Biden endorsed Abrams’ failed gubernatorial campaign but did not visit Georgia to speak on her behalf, as did now-presidential candidates Sens. Elizabeth Warren of Massachusetts, Cory Booker of New Jersey and Kamala Harris of California.
In an interview with The Associated Press this week, Abrams largely avoided the 2020 speculation, saying she must decide first whether she wants to challenge Republican Sen. David Perdue, a freshman who has emerged as one of Trump’s most vocal supporters on Capitol Hill.
“There certainly is a connectivity between that and other 2020 opportunities,” she said, referring to “ephemeral” options like the vice presidency, something that “requires other people to make decisions about what they would like” versus deciding whether to run herself.
Abrams repeated her intentions to announce her Senate plans in early April.
She said she has had a series of conversations with other current and elected officials about all of her options, with a key question being the practical ability of a senator to make a difference. Biden spent 36 years representing Delaware in the Senate before becoming vice president in 2009.
“My objective is to make sure I want to do that job, and because I’d not thought about the Senate before — it had never been in my list of considerations,” Abrams said, referring to her still-strong ambition to be governor after already having served as minority leader in the state House.
“The Senate is a different way to tackle the issues I see. It is a continuation of my legislative work, which I appreciated, but it’s an indirect solution to some of the challenges I see,” she said, explaining a potential downside.
But Abrams also said she sees plenty of opportunities.
Senate Minority Leader Chuck Schumer of New York, Abrams said, has been “very thoughtful” in addressing her questions as he recruits her to challenge Perdue.

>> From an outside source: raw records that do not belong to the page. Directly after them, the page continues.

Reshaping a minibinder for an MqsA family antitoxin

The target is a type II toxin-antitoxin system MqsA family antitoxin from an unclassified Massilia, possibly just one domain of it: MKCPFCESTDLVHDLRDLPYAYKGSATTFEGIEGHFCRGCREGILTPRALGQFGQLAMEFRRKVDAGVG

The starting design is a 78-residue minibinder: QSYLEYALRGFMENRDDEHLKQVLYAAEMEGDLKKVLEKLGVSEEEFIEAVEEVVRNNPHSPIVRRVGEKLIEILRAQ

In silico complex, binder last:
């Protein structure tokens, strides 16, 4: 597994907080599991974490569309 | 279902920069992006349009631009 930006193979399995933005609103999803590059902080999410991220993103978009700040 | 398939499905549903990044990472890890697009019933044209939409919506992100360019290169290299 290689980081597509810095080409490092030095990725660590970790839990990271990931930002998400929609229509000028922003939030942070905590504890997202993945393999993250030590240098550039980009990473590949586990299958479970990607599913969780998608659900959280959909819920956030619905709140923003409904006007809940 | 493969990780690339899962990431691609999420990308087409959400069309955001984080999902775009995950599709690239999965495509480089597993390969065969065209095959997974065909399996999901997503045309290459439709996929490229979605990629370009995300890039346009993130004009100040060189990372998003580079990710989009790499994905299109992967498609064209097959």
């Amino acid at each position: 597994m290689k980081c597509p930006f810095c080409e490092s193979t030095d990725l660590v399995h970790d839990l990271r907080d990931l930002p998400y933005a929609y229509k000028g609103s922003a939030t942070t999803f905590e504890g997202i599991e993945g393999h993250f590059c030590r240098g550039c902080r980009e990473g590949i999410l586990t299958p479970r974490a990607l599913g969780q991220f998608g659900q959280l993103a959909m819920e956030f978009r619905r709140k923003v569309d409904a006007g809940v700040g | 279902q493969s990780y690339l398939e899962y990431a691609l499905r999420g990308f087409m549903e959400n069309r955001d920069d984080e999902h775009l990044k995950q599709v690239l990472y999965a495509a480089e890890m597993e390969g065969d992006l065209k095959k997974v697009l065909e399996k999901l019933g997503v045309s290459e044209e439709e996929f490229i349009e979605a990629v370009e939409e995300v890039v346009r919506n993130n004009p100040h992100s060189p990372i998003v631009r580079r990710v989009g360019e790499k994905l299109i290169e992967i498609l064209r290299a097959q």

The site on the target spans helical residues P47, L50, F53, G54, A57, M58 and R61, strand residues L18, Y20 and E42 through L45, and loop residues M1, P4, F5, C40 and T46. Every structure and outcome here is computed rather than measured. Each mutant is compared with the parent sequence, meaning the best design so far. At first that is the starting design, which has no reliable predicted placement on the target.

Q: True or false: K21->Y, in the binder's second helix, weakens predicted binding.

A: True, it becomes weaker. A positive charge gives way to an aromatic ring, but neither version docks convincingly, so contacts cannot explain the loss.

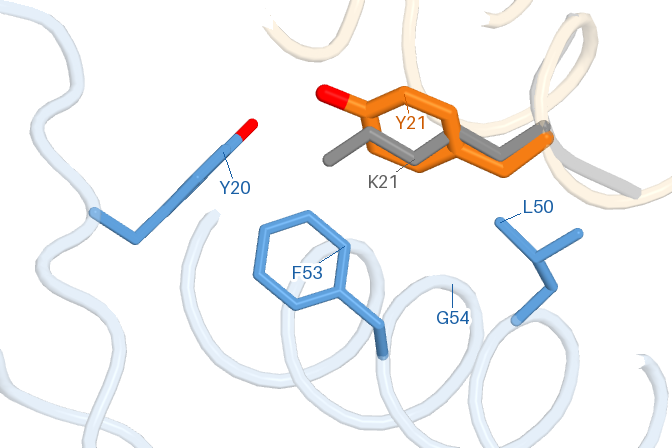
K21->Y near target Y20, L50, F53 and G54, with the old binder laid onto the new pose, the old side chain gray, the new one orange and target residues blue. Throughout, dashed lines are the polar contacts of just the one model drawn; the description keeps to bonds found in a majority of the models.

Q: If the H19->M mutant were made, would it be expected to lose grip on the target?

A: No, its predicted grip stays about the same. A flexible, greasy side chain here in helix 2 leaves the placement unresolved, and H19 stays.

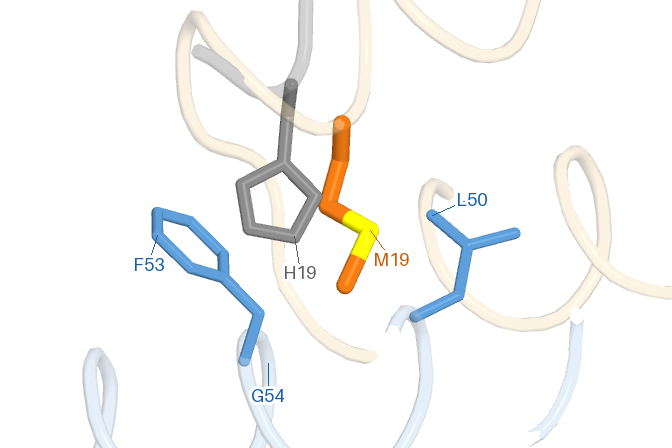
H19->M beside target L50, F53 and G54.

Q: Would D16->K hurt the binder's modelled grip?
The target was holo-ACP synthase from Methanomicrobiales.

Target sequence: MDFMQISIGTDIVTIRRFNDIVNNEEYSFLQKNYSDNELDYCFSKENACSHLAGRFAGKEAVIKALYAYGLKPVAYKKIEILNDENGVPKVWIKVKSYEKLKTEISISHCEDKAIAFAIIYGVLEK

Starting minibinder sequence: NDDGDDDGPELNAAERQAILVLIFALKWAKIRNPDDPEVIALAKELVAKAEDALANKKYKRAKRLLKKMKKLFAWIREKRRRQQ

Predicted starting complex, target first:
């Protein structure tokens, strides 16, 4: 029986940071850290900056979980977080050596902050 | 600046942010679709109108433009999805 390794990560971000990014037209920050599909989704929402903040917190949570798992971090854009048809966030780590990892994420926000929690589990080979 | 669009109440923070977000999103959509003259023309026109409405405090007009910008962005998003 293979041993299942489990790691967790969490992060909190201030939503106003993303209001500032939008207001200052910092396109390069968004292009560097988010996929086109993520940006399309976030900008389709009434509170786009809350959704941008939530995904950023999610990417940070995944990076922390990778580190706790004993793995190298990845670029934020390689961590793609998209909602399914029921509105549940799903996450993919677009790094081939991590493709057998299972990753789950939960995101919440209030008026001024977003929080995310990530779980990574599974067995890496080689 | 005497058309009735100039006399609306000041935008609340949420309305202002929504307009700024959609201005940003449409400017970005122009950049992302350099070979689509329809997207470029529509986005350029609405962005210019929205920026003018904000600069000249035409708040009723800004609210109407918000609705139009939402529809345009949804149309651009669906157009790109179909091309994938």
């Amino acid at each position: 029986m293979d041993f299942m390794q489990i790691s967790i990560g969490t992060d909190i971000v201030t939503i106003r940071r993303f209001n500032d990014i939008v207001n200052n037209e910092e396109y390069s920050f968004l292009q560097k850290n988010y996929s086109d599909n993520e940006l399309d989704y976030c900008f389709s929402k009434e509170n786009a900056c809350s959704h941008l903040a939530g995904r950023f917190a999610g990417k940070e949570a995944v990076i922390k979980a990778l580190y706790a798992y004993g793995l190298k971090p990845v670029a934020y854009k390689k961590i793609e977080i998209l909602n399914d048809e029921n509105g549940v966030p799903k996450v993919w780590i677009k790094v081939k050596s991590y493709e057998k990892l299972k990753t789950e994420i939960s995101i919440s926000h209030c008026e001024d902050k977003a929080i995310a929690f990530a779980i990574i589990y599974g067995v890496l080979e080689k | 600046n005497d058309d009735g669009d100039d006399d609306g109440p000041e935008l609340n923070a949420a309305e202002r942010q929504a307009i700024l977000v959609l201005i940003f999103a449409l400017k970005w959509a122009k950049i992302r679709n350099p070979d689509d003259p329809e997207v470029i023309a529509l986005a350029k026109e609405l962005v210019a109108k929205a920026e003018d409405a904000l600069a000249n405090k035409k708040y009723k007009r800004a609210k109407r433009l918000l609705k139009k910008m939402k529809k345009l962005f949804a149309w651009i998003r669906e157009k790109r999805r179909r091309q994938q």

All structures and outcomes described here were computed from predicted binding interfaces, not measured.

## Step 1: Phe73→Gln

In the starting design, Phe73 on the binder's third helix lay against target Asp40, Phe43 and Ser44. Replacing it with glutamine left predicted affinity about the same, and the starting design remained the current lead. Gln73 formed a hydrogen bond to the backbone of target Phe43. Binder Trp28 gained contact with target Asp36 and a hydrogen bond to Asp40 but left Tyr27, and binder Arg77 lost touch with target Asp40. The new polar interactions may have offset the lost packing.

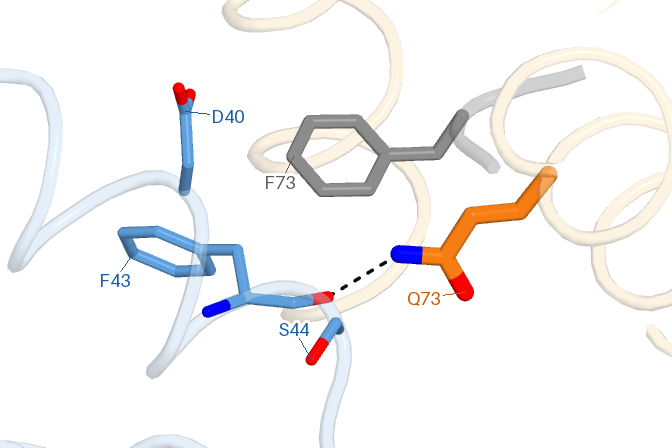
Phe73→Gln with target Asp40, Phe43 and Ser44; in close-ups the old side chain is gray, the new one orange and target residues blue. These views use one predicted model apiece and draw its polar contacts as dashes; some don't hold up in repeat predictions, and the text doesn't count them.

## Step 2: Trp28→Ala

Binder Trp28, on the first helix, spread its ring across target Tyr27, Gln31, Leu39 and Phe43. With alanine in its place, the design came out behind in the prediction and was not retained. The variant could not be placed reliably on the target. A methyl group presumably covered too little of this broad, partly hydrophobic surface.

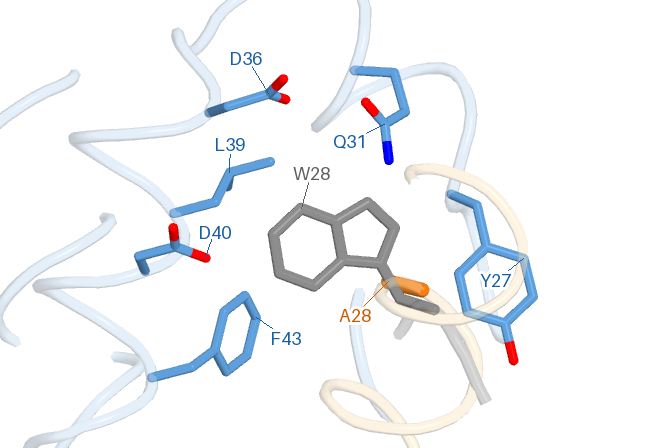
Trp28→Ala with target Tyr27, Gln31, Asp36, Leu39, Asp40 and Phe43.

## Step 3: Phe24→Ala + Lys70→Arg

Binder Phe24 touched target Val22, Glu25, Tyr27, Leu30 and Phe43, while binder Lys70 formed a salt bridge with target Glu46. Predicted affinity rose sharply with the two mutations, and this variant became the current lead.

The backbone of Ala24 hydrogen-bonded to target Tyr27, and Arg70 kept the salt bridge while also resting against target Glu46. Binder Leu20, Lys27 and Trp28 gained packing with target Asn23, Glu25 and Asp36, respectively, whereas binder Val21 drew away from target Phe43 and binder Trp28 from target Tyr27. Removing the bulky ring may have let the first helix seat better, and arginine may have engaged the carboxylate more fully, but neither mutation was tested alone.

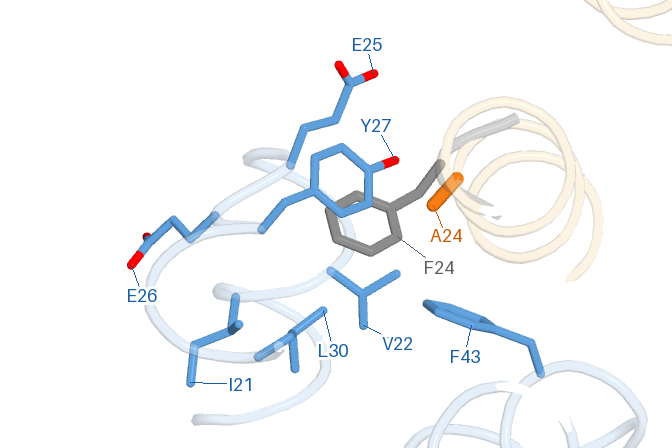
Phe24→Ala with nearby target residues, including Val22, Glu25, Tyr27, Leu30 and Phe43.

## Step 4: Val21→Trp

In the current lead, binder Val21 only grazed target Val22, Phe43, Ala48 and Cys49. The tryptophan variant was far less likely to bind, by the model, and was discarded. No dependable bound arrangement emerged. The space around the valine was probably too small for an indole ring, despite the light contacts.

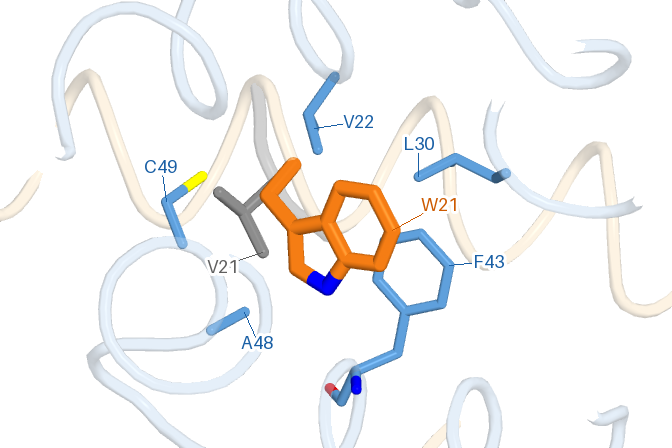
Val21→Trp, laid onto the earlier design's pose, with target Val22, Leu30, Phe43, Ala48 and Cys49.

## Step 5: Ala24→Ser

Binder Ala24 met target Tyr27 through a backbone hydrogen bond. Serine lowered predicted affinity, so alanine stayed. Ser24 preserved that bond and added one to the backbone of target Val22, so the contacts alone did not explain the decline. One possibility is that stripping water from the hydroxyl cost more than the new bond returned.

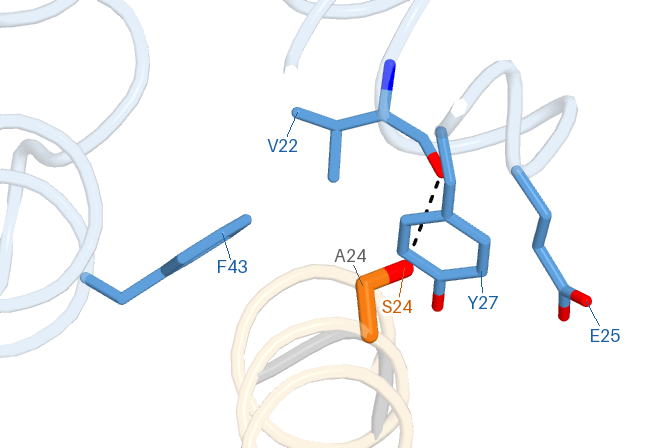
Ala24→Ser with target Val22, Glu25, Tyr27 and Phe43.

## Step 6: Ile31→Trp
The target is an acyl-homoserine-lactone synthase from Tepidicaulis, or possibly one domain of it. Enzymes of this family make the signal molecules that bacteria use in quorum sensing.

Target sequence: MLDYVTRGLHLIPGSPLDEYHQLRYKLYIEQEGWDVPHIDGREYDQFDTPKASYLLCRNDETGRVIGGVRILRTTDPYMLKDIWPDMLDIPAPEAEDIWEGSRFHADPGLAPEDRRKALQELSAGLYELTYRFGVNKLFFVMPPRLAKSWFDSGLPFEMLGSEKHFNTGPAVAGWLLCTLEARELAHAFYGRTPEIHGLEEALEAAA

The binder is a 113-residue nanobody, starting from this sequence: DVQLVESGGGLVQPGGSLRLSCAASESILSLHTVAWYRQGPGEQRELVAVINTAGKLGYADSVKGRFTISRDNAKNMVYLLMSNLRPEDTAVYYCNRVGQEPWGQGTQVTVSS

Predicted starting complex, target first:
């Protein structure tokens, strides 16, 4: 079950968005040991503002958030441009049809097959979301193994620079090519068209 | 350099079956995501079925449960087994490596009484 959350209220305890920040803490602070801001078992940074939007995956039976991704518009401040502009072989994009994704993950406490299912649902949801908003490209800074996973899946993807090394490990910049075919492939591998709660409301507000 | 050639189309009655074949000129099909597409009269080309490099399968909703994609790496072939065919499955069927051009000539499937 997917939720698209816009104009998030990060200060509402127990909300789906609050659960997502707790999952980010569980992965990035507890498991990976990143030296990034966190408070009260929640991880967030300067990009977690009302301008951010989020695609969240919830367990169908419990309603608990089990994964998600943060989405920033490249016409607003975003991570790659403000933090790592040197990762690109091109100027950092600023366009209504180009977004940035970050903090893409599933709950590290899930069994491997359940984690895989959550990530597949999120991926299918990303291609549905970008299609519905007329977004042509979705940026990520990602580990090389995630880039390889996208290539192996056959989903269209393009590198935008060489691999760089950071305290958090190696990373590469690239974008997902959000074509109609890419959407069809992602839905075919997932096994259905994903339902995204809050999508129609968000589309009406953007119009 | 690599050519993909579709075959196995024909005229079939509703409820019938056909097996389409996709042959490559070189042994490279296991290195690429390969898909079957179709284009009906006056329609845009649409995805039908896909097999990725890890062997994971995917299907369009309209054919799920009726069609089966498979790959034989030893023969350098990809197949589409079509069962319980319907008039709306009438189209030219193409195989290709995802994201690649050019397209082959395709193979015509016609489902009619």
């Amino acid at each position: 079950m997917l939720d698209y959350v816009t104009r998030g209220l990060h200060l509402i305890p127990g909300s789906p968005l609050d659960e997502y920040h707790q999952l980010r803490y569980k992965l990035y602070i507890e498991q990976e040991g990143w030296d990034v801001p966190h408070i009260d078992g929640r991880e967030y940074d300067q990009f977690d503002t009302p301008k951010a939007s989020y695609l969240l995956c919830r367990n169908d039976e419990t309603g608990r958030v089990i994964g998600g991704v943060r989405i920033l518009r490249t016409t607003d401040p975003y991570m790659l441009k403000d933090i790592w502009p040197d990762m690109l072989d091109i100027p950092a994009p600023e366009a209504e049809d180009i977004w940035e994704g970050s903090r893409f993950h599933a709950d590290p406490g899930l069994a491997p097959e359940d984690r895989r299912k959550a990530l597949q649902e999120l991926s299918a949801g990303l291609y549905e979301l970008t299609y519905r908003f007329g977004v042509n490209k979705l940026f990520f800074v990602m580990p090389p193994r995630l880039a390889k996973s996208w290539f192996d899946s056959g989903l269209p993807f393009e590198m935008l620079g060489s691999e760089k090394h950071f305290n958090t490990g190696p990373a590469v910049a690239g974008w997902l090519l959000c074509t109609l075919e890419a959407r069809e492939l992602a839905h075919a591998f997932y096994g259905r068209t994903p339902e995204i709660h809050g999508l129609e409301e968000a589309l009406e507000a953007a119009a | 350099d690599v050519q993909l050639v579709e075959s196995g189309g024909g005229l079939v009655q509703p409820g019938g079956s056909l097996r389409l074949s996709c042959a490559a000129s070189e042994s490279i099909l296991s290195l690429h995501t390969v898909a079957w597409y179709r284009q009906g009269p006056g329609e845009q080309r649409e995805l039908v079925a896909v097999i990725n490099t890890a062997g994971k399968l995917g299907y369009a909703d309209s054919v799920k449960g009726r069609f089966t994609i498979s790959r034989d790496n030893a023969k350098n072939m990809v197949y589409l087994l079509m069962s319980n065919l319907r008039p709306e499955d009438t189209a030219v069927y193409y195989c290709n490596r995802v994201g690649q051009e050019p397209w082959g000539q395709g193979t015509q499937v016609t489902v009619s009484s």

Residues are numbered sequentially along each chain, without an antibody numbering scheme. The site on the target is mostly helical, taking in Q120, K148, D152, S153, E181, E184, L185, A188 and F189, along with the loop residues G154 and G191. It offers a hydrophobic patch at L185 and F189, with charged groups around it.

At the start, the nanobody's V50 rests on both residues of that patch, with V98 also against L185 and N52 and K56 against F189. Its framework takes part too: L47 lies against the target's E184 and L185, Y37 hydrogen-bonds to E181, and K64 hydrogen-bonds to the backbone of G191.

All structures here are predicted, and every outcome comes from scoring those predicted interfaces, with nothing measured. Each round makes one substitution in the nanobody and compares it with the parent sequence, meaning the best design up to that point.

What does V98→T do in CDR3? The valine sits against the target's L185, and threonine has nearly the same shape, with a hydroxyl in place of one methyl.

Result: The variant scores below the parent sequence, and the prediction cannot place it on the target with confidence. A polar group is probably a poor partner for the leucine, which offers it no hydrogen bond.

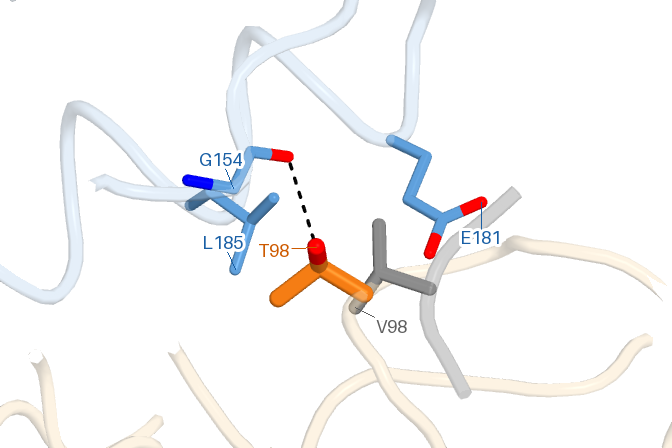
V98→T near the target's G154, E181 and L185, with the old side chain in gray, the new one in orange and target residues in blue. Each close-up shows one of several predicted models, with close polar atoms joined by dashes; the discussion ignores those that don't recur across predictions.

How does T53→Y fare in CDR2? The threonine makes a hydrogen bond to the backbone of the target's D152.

Schumer has said Abrams would be a leading Democratic voice on voting rights.
Abrams’ race last fall was highlighted by her claims that now-Gov. Brian Kemp, a Republican, paved the way for his own victory by using his previous post as secretary of state to make it harder for poor and non-white Georgians to vote.
Democrats in the U.S. House are investigating Abrams’ allegations.
“They need to quit playing politics up there,” Kemp said Wednesday.